RECORDS SHOWN →
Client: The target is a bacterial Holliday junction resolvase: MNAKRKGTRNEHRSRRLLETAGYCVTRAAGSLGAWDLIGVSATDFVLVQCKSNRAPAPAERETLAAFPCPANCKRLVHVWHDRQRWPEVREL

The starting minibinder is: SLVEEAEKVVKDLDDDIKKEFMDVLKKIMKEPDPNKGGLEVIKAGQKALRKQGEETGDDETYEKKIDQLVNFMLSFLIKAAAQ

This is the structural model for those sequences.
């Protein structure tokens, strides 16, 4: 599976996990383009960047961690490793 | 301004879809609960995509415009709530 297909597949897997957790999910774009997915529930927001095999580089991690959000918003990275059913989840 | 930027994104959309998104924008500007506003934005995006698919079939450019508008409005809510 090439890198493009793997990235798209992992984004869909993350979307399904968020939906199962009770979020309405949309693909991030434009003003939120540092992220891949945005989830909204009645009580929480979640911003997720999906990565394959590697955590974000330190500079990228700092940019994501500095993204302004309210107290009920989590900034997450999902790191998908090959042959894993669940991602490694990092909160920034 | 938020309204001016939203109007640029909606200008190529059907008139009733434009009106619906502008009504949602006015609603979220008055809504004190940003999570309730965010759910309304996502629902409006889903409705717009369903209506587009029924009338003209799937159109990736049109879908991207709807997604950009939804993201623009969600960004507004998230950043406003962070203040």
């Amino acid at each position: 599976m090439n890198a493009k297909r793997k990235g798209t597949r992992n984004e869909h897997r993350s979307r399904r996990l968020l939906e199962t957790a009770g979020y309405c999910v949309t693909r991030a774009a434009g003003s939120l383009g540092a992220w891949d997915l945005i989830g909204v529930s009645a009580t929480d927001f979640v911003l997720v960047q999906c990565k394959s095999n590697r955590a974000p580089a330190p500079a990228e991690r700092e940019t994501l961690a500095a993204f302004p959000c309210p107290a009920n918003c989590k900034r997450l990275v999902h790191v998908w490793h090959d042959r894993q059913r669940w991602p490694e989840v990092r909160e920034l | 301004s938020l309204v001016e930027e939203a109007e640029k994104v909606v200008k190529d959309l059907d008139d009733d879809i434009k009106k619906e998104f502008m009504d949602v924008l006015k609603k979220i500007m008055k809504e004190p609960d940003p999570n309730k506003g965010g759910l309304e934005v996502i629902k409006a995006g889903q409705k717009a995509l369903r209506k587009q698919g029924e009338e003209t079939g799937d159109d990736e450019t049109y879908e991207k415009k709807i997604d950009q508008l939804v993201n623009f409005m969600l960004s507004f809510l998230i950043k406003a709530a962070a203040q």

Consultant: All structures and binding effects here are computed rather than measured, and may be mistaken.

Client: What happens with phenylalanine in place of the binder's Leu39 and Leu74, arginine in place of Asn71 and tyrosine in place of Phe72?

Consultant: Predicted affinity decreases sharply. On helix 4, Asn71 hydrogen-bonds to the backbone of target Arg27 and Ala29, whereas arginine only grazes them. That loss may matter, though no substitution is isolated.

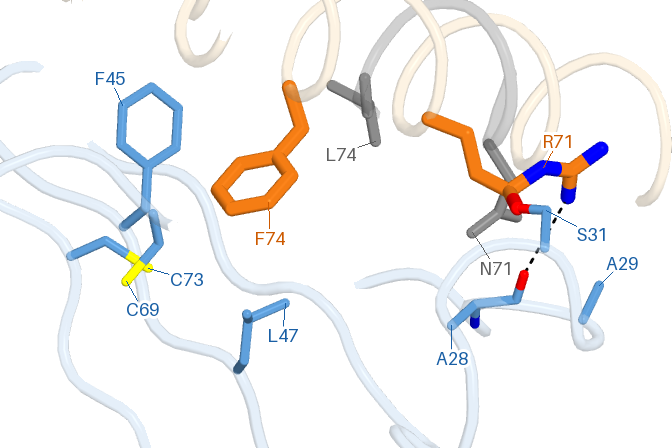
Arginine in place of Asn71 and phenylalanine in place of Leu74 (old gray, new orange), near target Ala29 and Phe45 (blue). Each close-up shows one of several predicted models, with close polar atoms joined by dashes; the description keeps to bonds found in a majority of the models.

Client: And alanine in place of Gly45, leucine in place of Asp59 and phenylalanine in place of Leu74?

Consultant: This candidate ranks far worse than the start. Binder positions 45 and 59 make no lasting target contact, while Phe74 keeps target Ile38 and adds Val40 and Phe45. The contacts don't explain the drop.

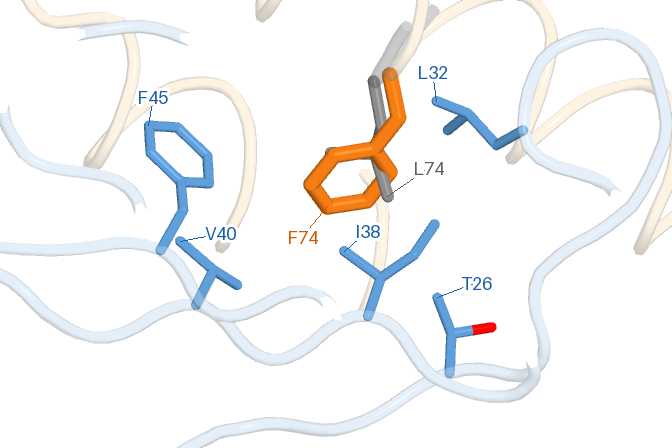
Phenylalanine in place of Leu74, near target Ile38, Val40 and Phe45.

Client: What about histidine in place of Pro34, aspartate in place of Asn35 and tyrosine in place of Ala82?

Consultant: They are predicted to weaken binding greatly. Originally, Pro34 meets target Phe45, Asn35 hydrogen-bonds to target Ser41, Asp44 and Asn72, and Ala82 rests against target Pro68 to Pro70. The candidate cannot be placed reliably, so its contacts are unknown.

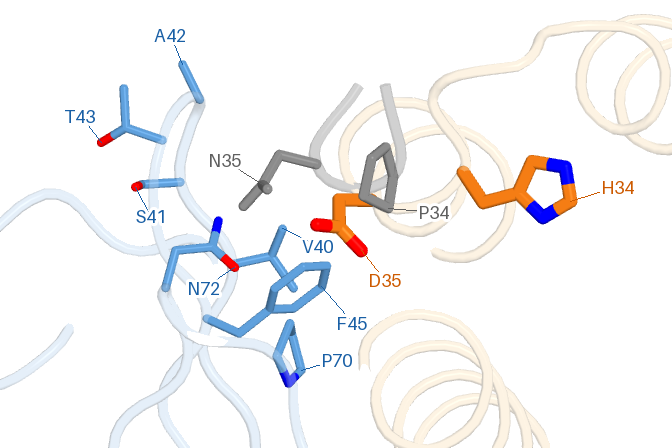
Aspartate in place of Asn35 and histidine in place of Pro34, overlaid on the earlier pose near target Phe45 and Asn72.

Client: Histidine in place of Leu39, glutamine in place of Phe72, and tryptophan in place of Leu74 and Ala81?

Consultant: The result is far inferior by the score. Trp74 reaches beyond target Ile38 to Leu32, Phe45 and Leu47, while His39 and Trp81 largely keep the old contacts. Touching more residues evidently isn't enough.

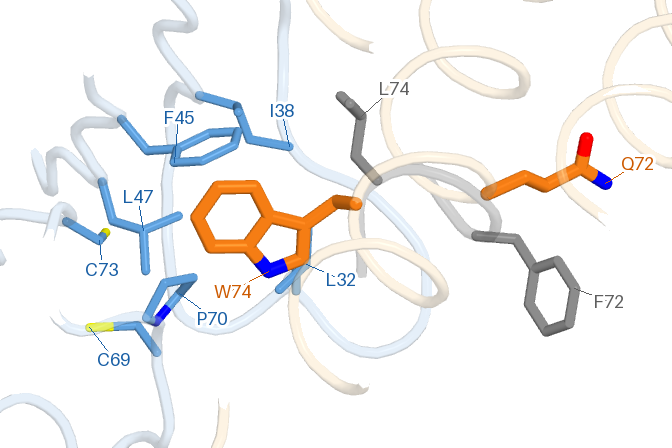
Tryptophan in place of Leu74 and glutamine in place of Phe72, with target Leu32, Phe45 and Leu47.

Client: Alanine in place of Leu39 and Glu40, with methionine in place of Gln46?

DIRECTIONS FOR THIS TASK → Please reproduce exactly the lines above, beginning with the first and ending with the line that contains "structure tokens, strides", and include nothing outside that range.

WRITTEN SOLUTION →
Client: The target is a bacterial Holliday junction resolvase: MNAKRKGTRNEHRSRRLLETAGYCVTRAAGSLGAWDLIGVSATDFVLVQCKSNRAPAPAERETLAAFPCPANCKRLVHVWHDRQRWPEVREL

The starting minibinder is: SLVEEAEKVVKDLDDDIKKEFMDVLKKIMKEPDPNKGGLEVIKAGQKALRKQGEETGDDETYEKKIDQLVNFMLSFLIKAAAQ

This is the structural model for those sequences.
């Protein structure tokens, strides 16, 4: 599976996990383009960047961690490793 | 301004879809609960995509415009709530 297909597949897997957790999910774009997915529930927001095999580089991690959000918003990275059913989840 | 930027994104959309998104924008500007506003934005995006698919079939450019508008409005809510 090439890198493009793997990235798209992992984004869909993350979307399904968020939906199962009770979020309405949309693909991030434009003003939120540092992220891949945005989830909204009645009580929480979640911003997720999906990565394959590697955590974000330190500079990228700092940019994501500095993204302004309210107290009920989590900034997450999902790191998908090959042959894993669940991602490694990092909160920034 | 938020309204001016939203109007640029909606200008190529059907008139009733434009009106619906502008009504949602006015609603979220008055809504004190940003999570309730965010759910309304996502629902409006889903409705717009369903209506587009029924009338003209799937159109990736049109879908991207709807997604950009939804993201623009969600960004507004998230950043406003962070203040």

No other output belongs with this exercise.